其时,从5月底起,德波关系的调子已经开始显得越来越尖酸刻薄。《德国外交-政治通讯》和波兰外交部分别于6月12日和14日向对方发出了语言刻毒的公报。前者抱怨波兰迫害德意志少数民族的事日益增多;宣称在但泽的事情上,最重要的是“西方国家给予波兰的政治空白支票已导致了一定程度的不合理状态,这种程度已开始具有危险的成份”。后者则否认波兰的态度有任何变得更加强硬的变化,因为它把但泽的不安宁归咎于“那些十分接近德国政府的分子”。6月14日,德国驻华沙大使毛奇到波兰外交部去(这是他第一次)抗议那些针对德意志少数民族的严峻的行政措施。17日,戈培尔到达但泽,这次访问是作为区文化周的最**预先安排好的。紧接着就在他讲明是未预先作过准备的演说中,猛烈地攻击了波兰和英国。他把英国人的演讲说成全是“吵吵嚷嚷的同假想敌人的拳击练习”,是想以许多空话来掩盖它的缺乏力量和决心。他宣称元首在4月28日的讲话中已说得很清楚,德国赞同但泽要回到德国中来的愿望;全世界应该已经从经验中认识到元首是决不说空话的;但泽的德意志人可以满怀信心地展望来来,因为国家社会主义的德国是站在他们一边的。这次的思想倾泻和第二天发表的另外一次较为温和的讲话,据法国驻柏林大使判断,是想要在德波两国关系问题的演变中“标志出一个日期和一个时代”。而德国报纸的确也真的把但泽的欢迎这两次讲话说成是领土合并的第一次真正的表示,等于是一次赞同德国的公民投票。

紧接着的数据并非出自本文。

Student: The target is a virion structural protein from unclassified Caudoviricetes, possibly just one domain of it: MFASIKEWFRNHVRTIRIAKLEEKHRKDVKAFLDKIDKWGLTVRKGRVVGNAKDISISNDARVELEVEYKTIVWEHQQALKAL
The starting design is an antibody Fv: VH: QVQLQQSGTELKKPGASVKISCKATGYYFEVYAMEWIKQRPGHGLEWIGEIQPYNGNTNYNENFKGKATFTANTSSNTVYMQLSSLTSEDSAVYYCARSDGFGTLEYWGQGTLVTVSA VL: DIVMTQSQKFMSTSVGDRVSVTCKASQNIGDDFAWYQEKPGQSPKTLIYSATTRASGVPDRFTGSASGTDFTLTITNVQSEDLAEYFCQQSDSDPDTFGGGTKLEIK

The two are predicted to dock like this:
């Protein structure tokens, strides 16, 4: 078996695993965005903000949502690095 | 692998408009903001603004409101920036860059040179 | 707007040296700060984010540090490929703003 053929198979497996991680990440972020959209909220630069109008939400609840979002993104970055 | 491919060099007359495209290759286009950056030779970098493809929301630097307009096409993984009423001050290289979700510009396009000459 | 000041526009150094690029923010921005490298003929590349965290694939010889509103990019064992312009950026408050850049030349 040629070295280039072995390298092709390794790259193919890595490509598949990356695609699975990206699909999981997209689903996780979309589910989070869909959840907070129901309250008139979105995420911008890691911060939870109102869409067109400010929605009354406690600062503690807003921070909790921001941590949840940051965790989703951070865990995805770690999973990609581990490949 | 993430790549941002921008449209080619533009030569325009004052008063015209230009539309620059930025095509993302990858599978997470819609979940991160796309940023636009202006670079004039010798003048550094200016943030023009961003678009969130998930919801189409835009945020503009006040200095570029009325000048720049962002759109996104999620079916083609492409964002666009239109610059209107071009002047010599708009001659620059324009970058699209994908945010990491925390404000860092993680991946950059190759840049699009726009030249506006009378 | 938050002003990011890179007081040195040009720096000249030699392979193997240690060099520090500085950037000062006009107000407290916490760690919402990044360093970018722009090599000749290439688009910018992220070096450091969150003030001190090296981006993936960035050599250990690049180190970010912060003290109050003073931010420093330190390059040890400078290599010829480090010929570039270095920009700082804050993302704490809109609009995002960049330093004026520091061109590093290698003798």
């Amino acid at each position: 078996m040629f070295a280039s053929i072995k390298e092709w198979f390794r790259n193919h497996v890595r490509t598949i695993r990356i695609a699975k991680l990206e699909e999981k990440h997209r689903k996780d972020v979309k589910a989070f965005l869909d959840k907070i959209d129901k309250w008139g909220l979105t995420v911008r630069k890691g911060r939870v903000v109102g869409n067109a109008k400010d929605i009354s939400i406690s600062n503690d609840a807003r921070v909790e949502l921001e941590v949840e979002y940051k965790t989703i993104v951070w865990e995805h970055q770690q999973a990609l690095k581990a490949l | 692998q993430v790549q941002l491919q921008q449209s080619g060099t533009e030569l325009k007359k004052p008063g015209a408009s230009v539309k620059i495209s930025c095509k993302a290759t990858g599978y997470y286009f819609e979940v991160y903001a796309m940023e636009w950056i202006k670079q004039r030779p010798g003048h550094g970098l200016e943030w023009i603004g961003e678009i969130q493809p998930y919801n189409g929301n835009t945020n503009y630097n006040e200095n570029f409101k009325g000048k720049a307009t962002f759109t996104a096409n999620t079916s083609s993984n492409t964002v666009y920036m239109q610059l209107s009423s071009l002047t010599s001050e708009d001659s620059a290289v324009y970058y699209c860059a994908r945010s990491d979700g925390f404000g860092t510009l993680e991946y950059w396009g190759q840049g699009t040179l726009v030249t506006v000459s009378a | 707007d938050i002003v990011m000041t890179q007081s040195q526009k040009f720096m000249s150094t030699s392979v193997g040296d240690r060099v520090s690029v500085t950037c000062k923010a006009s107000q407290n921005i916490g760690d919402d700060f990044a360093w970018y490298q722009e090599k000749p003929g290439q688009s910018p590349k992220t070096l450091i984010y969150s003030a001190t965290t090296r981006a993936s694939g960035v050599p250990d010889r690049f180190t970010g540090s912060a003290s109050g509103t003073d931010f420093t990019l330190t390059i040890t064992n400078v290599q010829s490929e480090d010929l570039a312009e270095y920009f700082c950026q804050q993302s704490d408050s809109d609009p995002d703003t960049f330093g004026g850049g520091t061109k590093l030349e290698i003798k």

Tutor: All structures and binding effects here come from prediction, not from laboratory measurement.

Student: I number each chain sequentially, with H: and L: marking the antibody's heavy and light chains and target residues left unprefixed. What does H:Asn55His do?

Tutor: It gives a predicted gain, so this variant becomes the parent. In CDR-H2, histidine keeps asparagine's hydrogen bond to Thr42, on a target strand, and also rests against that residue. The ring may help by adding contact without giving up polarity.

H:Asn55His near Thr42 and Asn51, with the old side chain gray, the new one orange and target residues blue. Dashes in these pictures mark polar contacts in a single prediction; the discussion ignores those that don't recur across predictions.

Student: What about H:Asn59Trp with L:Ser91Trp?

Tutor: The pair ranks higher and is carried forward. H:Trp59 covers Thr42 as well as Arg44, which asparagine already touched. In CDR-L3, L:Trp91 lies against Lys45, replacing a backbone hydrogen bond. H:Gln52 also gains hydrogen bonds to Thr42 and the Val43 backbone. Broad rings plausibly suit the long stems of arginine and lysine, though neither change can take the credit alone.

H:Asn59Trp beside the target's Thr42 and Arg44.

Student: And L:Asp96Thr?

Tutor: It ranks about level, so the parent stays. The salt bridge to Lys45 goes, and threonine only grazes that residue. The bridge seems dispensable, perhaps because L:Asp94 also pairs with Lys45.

在柏林,戈培尔6月21日在夏至节庆祝会上发表的讲话中,据报告曾宣称德国打算“把历史上曾属于它的一切领土都收回”。大约在十天之后,但泽参议院新闻处印发了一本小册子:《但泽:什么正处在危险之中?》。其中明确地写道:“就但泽、走廊和其他被任意地从第三帝国分离出去的领土而论,它是一个德国土地的问题,要占有这种土地,波兰无论是道义上的、历史方面的、文明或文化方面的理由,都不可能提得出来”。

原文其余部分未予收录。